__Aim of the task__. Of all the lines in the entries below, give again exactly those starting at the line containing "The target was" and ending at the line containing "This is the", both ends included, and no others.

__Given information__.
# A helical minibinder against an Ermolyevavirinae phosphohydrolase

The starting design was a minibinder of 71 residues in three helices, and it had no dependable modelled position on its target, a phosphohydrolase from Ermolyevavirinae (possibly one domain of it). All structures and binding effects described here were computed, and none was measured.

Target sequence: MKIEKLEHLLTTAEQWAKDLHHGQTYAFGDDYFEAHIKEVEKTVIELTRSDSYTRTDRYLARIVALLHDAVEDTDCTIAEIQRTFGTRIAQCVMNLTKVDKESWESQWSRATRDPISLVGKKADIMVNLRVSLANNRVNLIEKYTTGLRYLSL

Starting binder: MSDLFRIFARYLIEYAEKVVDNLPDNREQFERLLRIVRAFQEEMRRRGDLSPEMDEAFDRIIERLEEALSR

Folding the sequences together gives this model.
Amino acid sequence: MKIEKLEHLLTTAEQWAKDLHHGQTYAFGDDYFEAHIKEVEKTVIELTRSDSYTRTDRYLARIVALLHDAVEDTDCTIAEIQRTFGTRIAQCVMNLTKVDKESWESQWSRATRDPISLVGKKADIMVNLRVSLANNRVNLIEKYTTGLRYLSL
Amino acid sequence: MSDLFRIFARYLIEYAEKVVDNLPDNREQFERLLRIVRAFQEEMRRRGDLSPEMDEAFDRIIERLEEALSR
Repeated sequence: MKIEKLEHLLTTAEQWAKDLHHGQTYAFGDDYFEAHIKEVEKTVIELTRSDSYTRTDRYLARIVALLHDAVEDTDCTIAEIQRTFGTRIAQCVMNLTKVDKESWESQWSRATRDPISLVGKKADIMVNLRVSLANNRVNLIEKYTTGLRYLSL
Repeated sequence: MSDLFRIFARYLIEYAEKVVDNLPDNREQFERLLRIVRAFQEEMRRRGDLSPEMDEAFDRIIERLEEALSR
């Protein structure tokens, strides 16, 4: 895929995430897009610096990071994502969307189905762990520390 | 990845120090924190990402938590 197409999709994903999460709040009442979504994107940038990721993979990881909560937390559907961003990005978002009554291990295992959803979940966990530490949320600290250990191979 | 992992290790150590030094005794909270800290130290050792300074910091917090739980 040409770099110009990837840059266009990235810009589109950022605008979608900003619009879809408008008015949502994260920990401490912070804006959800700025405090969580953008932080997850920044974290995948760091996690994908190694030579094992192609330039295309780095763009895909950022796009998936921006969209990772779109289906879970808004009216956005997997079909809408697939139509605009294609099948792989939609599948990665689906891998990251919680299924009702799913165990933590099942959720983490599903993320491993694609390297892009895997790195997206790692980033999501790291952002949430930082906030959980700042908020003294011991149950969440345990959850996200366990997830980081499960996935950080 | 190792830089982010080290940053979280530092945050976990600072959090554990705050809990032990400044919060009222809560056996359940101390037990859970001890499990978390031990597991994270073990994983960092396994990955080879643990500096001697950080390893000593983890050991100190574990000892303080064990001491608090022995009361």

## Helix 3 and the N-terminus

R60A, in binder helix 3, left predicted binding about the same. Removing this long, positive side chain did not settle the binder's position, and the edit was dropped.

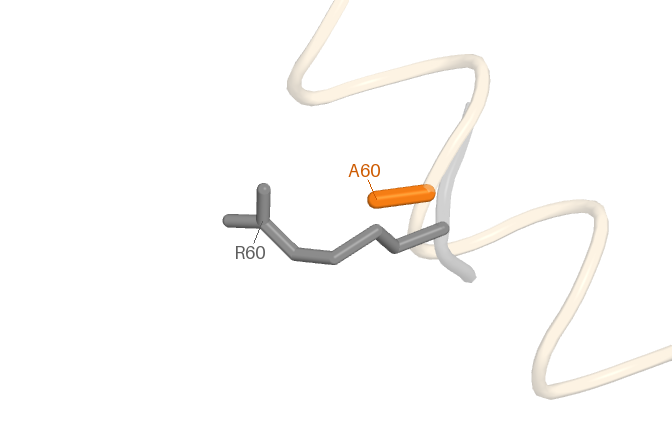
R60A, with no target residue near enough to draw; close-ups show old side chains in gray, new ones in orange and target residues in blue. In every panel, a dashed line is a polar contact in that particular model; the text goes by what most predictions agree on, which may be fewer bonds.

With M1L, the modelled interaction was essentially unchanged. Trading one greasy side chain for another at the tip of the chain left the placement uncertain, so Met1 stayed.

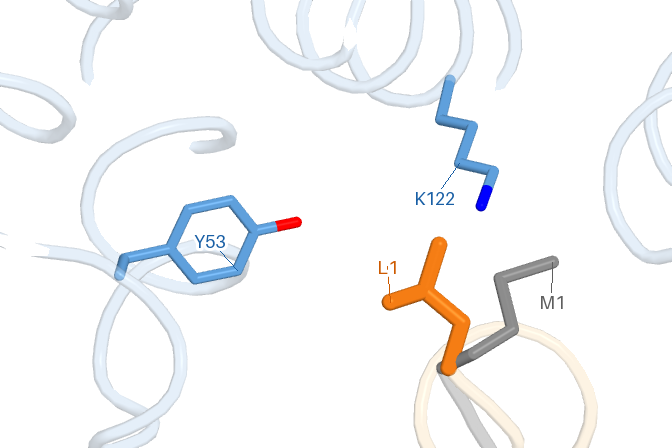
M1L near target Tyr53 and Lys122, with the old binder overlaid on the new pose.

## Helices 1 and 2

* * *

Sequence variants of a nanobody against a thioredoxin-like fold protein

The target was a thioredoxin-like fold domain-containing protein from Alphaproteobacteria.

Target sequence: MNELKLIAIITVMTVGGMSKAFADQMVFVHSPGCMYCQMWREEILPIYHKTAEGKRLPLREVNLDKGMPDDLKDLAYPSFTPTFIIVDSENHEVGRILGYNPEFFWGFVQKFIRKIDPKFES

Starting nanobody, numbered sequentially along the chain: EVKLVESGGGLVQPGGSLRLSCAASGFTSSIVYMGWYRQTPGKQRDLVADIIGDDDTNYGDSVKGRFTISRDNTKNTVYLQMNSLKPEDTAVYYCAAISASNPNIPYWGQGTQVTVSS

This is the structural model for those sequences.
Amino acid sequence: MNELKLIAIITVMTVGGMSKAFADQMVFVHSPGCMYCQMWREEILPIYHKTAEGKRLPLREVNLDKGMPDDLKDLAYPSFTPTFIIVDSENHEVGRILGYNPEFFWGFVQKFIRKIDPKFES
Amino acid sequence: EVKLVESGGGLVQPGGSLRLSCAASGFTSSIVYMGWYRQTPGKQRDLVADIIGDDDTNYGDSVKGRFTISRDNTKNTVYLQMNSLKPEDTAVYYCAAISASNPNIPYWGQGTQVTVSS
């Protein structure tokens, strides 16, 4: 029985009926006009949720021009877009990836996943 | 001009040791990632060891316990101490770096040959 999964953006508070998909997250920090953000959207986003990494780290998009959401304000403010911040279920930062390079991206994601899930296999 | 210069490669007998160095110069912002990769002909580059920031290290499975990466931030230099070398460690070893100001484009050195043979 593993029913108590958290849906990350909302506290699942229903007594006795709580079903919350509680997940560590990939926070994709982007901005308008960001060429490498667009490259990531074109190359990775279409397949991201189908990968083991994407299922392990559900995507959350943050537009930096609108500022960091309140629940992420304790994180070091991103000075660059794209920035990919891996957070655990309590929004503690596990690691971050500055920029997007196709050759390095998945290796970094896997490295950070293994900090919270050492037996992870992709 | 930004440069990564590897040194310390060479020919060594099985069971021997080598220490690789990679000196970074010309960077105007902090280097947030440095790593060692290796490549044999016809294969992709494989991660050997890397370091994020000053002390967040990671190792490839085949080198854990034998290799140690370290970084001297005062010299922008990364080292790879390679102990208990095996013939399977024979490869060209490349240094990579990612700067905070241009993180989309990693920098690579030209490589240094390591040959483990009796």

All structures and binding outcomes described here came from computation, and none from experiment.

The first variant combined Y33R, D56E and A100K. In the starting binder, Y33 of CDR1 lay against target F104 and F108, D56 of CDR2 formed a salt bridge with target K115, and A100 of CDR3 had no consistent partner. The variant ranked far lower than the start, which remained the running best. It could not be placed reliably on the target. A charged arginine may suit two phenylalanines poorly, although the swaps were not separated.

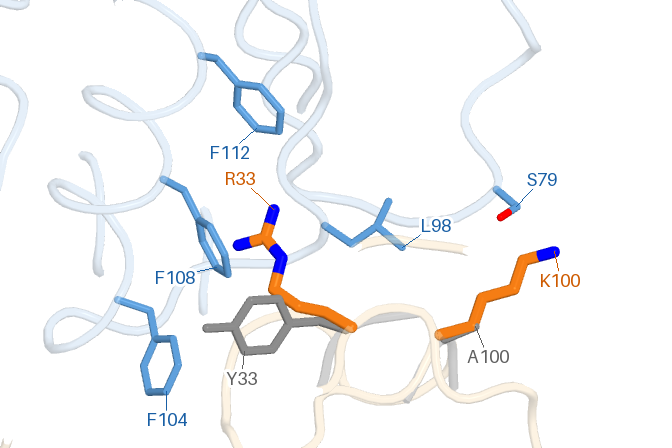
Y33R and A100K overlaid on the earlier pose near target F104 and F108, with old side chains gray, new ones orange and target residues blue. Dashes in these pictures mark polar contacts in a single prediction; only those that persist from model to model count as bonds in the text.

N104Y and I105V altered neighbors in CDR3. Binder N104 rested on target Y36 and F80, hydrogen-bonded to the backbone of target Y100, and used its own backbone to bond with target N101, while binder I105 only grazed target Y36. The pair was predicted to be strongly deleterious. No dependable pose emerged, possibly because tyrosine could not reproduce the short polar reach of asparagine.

__Written answer__.
The target was a thioredoxin-like fold domain-containing protein from Alphaproteobacteria.

Target sequence: MNELKLIAIITVMTVGGMSKAFADQMVFVHSPGCMYCQMWREEILPIYHKTAEGKRLPLREVNLDKGMPDDLKDLAYPSFTPTFIIVDSENHEVGRILGYNPEFFWGFVQKFIRKIDPKFES

Starting nanobody, numbered sequentially along the chain: EVKLVESGGGLVQPGGSLRLSCAASGFTSSIVYMGWYRQTPGKQRDLVADIIGDDDTNYGDSVKGRFTISRDNTKNTVYLQMNSLKPEDTAVYYCAAISASNPNIPYWGQGTQVTVSS

This is the structural model for those sequences.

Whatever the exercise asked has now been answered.